Özellikle AB’nin önde gelen ülkelerinde toplumun birlikte hareket etme ve iş yapma kültürü yaygındır. Bu sosyolojik altyapıya, kamunun/devletin yol açıcı ve kolaylaştırıcı politika ve uygulamaları eklendiğinde kooperatifler etkin ve verimli şekilde çalışmaktadır. Anılan ülkelerde tarım ve gıda sektörlerinde kooperatifler oyun kurucu ve piyasa yapıcı konuma erişebilmektedir. Bu ülkelerde kooperatifçilik; bankacılık, perakendecilik, enerji gibi sektörler dahil olmak üzere diğer sektörlerde de belirgin biçimde ön plana çıkabilmektedir.
Dolayısıyla benzer koşulları taşıyan kişi ve gruplar, benzer üretim ve tüketim konularını ve hedeflerini kooperatifler yoluyla düzenlemektedir. Böylelikle “taban örgütlenmesi” olan kooperatifler; kalkınmada, gelir elde etmede ve refahın adil biçimde paylaşılmasında da yaşamsal roller üstlenmektedir.

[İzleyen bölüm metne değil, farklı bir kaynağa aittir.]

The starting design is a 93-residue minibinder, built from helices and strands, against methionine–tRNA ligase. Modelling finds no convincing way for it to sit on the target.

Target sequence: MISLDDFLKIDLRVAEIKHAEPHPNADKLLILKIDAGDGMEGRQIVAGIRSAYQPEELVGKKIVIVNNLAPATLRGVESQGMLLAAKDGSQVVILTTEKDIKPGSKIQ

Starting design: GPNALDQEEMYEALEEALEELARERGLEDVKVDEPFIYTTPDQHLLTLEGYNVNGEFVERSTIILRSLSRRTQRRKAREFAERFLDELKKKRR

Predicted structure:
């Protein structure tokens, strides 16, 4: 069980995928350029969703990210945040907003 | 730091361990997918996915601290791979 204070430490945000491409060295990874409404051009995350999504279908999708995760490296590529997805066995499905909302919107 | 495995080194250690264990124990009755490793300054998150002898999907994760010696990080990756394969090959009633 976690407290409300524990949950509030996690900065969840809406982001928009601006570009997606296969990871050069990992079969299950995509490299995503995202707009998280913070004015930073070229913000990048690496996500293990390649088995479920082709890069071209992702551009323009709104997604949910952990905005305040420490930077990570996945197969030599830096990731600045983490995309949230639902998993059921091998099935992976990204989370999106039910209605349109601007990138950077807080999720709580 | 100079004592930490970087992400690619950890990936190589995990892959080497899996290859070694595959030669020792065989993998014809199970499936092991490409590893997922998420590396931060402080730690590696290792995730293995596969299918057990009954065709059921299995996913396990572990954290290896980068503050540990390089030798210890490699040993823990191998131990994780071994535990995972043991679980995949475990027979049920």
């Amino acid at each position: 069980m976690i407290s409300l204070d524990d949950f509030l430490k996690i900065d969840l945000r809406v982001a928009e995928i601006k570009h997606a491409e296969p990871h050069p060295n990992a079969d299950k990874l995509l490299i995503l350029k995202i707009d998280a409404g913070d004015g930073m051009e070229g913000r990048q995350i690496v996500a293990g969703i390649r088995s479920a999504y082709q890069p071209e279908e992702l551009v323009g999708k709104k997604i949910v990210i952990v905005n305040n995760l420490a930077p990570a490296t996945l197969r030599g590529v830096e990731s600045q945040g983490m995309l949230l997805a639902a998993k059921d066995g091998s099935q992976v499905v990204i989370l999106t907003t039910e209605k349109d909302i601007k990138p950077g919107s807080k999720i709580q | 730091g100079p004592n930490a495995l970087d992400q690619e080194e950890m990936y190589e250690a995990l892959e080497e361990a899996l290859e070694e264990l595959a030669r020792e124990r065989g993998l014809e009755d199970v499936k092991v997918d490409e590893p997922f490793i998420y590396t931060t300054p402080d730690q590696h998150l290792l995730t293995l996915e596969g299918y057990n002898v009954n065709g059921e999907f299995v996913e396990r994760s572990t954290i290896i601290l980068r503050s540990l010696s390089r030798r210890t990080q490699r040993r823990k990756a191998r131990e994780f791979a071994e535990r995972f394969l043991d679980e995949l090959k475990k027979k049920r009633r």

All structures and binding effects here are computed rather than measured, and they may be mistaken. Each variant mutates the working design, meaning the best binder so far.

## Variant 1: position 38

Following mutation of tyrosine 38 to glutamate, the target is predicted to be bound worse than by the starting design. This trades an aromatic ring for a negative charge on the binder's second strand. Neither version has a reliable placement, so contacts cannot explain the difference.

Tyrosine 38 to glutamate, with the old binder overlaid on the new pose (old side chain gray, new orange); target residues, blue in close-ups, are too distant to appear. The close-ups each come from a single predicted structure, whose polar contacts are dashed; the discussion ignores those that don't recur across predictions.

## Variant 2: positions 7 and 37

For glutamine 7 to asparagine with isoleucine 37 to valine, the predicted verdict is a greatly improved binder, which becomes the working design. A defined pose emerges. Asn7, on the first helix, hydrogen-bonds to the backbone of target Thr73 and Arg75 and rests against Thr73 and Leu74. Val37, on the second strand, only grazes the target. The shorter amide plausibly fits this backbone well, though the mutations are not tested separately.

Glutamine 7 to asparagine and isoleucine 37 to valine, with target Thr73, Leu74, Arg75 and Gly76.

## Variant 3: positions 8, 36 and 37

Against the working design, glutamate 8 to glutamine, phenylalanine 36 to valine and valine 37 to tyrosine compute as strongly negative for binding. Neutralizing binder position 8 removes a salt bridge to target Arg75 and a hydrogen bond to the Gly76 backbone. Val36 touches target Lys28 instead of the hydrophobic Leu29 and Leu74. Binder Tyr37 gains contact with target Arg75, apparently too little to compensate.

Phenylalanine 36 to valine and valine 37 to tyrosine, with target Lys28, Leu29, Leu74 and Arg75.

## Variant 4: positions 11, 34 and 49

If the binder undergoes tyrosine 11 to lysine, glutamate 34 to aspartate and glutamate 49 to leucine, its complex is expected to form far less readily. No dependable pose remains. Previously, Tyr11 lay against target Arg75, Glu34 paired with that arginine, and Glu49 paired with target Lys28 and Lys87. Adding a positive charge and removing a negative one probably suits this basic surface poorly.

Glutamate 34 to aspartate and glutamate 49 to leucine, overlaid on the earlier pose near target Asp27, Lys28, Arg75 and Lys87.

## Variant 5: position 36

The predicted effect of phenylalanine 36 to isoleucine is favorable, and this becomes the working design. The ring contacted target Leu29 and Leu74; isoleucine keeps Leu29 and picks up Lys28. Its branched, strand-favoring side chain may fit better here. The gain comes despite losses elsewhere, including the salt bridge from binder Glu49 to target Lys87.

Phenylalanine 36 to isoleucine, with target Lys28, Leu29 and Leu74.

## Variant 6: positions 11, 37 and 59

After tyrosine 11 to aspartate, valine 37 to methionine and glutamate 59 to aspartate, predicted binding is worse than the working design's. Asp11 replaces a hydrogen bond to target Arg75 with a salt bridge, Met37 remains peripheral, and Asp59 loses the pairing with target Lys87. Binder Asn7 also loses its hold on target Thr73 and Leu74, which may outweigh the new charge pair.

O yüzden AB ülkelerinde sadece tarımsal kooperatiflerin elde ettiği yıllık gelir, 350 milyar avroyu aşmaktadır.
Sadece Fransa’da tarımsal kooperatiflerin yıllık geliri, ülke GSYH’sının yüzde 3,7 – 4 oranına ulaşabilmektedir.
Ülkemizde ise tarımsal kooperatiflerimiz dahil bütün kooperatiflerimizin elde ettiği yıllık gelir, ülke GSYH’mızın on binde 5-6 oranında kalmaktadır.
“İmece kültürü”nden gelen bir toplumun dayanışma ve işbirliği içinde hareket etmeyi unutmuş olmasının net ispatı, ülkemiz kooperatifçiliğinin güncel halidir.
Demek ki kırtasiyecilik ve zorlama yorumlarla kooperatifçilik gelişmemektedir.
***
Zorlaştırmamak, kolaylaştırmak gereklidir.
Yol açmak, engellememek gereklidir.
Birlikte hareket edebilmek önemli ve gereklidir.
Enerjiyi, zamanı, kaynağı ve parayı daha etkin ve verimli kullanmak ülkemizi ileriye taşıyacaktır.